--- DATA IN THIS EXERCISE Enclosed Below ---
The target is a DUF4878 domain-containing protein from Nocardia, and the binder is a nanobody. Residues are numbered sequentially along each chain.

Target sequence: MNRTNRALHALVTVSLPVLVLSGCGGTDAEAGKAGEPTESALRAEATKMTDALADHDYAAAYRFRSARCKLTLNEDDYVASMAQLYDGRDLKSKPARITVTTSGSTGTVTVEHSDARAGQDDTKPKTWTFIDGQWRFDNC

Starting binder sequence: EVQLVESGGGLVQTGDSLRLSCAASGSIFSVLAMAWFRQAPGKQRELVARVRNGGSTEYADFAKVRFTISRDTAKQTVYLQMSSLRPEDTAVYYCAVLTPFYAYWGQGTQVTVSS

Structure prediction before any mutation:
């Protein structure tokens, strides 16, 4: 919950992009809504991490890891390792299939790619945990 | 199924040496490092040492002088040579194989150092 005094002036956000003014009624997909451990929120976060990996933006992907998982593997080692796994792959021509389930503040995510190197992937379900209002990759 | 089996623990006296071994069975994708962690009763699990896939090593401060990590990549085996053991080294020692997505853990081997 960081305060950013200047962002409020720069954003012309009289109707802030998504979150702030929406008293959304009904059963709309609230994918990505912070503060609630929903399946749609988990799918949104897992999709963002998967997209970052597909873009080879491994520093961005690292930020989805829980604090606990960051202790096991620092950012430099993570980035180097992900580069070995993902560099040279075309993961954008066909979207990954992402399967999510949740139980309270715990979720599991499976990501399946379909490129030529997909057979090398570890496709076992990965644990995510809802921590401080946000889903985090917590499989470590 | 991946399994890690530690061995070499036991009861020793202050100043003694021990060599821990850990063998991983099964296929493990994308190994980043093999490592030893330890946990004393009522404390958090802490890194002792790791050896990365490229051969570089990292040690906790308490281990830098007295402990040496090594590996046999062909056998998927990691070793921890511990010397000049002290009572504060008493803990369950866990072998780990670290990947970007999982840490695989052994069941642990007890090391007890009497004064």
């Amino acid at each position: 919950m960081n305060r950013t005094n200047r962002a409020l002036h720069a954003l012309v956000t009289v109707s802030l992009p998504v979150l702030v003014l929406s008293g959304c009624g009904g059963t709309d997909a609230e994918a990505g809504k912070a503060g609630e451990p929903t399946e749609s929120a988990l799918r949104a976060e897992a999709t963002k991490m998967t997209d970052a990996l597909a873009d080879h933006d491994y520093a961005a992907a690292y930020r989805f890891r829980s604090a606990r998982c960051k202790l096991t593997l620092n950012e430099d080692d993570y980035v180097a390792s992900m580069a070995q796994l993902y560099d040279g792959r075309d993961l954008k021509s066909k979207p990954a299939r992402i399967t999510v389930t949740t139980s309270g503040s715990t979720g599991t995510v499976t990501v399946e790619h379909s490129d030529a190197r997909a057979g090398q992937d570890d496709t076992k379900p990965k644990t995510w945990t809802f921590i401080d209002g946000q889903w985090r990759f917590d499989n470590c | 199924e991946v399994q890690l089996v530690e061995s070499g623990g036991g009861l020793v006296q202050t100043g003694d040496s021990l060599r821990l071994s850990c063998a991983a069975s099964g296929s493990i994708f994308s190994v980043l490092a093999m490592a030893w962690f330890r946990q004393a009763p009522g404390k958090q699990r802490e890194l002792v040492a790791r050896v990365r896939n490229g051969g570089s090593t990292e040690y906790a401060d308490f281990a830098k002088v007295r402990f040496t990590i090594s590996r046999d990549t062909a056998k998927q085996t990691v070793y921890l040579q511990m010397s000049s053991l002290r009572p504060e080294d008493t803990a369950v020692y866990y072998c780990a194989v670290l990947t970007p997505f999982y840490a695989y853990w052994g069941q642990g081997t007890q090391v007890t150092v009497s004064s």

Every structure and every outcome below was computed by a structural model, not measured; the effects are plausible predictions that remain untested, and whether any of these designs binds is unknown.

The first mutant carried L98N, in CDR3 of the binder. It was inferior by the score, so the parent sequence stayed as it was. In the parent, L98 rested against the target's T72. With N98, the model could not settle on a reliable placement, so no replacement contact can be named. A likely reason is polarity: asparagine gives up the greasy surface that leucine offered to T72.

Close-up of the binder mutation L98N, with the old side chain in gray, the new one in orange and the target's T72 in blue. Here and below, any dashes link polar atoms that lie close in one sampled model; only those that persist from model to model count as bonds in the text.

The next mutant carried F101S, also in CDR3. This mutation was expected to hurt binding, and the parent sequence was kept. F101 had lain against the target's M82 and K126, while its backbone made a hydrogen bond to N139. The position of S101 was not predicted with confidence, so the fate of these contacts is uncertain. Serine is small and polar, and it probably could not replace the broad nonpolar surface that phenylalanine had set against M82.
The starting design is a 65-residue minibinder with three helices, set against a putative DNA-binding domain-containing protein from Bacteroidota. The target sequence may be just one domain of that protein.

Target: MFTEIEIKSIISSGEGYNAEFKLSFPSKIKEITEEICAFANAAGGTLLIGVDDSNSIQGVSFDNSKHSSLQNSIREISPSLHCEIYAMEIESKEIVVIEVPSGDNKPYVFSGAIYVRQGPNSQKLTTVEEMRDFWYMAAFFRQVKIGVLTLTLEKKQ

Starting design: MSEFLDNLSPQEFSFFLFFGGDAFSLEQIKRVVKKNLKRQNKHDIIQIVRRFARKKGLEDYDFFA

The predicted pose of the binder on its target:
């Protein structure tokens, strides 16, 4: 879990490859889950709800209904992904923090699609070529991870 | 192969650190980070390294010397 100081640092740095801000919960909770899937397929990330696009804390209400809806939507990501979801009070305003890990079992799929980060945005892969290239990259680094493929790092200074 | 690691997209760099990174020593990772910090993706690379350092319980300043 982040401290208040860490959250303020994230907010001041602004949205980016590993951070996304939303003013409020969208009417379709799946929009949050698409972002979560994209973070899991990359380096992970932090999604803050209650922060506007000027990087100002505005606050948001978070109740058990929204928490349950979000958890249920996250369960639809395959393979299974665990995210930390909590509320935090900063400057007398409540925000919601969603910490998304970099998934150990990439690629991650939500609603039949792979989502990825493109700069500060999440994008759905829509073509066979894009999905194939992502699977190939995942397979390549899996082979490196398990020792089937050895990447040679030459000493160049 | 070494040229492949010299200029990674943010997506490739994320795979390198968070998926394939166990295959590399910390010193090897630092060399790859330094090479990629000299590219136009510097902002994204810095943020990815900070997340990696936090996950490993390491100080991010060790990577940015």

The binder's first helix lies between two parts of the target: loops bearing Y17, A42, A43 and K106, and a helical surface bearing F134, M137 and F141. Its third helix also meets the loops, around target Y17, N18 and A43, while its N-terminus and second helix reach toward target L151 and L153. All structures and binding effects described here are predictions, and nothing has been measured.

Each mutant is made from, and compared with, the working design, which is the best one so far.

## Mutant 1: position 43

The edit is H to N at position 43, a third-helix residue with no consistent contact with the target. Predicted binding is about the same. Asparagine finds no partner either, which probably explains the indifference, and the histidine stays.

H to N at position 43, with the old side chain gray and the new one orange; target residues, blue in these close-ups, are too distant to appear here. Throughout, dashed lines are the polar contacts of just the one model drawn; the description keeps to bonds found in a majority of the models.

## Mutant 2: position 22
--- End of Enclosed DATA IN THIS EXERCISE ---
- **GOAL OF THE EXERCISE**: Take the lines above from the one containing "The next mutant" to the one containing "The starting design" and retype them exactly, both ends included, with nothing added.

- **RESPONSE TO THIS EXERCISE**:
The next mutant carried F101S, also in CDR3. This mutation was expected to hurt binding, and the parent sequence was kept. F101 had lain against the target's M82 and K126, while its backbone made a hydrogen bond to N139. The position of S101 was not predicted with confidence, so the fate of these contacts is uncertain. Serine is small and polar, and it probably could not replace the broad nonpolar surface that phenylalanine had set against M82.
The starting design is a 65-residue minibinder with three helices, set against a putative DNA-binding domain-containing protein from Bacteroidota. The target sequence may be just one domain of that protein.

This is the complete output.